More lipid particles appear embedded in the basal lamina in the thin-section TEM images
(Figs. 2C 3C) than in the QFDE images
(Figs. 2D 3D) . The apparent discrepancy between the two imaging modalities can be reconciled by considering
Figure 2A , in which RPE basal infoldings also appear to be embedded in the basal lamina. This underscores that sections imaged by thin-section TEM are sufficiently thick to permit the superimposition of two very thin sublayers. Therefore it is likely that
Figures 2C and 3C represent superimposition of the RPE basal lamina and the adjacent layer of Bruch’s membrane rather than numerous particles embedded in basal lamina.
The main difference between the two older eyes examined was the number of these lipid particles. At the interface between the basal lamina and the ICL of the 76-year-old donor eye was a wall of tightly packed lipid particles appreciable by both thin-section TEM
(Fig. 3C) and QFDE
(Fig. 3D) . This wall was not apparent in the 78-year-old eye
(Figs. 2C 2D) .
Figure 4 demonstrates the high density of these embedded lipid rich particles showing a region where the fracture plane jumped from the basal lamina down to the ICL (the bottom of the groove) and then back up to the basal lamina.

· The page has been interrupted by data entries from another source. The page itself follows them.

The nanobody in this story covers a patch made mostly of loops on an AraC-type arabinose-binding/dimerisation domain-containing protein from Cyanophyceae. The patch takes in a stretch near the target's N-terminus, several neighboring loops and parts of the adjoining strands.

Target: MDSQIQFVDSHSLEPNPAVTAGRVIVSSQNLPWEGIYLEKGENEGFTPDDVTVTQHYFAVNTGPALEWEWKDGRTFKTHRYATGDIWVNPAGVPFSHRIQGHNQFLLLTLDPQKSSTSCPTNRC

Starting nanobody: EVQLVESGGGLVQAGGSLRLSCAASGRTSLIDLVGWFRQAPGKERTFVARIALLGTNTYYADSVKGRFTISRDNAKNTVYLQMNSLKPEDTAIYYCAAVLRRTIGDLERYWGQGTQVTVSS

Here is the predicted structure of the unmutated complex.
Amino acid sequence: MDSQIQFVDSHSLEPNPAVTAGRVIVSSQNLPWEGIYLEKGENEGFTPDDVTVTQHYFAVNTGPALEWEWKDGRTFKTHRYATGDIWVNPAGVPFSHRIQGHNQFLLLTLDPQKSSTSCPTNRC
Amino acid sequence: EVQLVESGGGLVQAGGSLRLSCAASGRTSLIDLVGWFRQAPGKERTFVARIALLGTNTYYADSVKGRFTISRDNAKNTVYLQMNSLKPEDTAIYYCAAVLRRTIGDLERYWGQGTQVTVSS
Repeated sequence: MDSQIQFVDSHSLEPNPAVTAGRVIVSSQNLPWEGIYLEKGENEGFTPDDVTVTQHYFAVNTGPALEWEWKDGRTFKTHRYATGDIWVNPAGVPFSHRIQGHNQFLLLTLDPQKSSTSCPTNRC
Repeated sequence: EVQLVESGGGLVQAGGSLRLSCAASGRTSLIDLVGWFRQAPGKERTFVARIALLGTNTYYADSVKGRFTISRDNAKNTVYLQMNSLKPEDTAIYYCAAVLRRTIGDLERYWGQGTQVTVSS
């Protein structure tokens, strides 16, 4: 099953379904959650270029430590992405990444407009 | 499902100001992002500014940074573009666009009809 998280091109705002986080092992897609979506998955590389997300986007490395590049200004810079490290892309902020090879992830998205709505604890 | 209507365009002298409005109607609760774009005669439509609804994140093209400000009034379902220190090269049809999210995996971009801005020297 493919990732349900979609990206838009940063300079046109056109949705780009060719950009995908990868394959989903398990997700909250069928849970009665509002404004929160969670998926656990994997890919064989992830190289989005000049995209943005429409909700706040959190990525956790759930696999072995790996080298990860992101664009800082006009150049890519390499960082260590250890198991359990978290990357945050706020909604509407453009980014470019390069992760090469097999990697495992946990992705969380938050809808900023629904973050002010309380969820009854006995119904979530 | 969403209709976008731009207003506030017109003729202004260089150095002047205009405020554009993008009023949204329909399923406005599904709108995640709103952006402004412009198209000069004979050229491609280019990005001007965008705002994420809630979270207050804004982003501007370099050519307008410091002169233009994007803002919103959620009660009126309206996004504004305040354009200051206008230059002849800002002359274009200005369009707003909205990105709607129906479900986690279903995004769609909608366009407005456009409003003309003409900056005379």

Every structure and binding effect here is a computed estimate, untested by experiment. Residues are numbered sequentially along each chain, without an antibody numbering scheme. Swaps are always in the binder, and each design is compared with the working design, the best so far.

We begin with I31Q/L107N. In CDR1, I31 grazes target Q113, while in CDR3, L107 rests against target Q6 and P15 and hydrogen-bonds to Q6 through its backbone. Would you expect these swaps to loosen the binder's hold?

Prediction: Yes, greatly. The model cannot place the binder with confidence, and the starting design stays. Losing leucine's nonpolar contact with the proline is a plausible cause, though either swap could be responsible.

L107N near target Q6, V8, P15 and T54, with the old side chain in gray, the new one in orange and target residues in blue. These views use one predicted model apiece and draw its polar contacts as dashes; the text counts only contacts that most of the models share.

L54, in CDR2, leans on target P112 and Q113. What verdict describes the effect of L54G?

In addition to extending results from a previous study using sections viewed by conventional thin-section and lipid-preserving TEM,
2 QFDE also revealed new details about the morphology of both the lipid-rich particles and the extracellular matrix containing them. An exterior shell was apparent on many lipid-rich particles
(Fig. 5) . Regarding the extracellular matrix, QFDE revealed a dense weave (interfibril spacing <15 nm) in the RPE basal lamina of the younger eyes and a perhaps somewhat less dense weave in the older eyes
(Figs. 6 7) . A further age-related difference involved the surface of collagen fibrils. These fibrils displayed an extensive fine-scale decoration
31 in the younger eyes
(Fig. 8A) that was reduced or absent in the older eyes
(Fig. 8B) . Collagen was identified by its characteristic banding pattern. Elastin-like material identification was based on correspondence with standard thin-section TEM images of the same regions.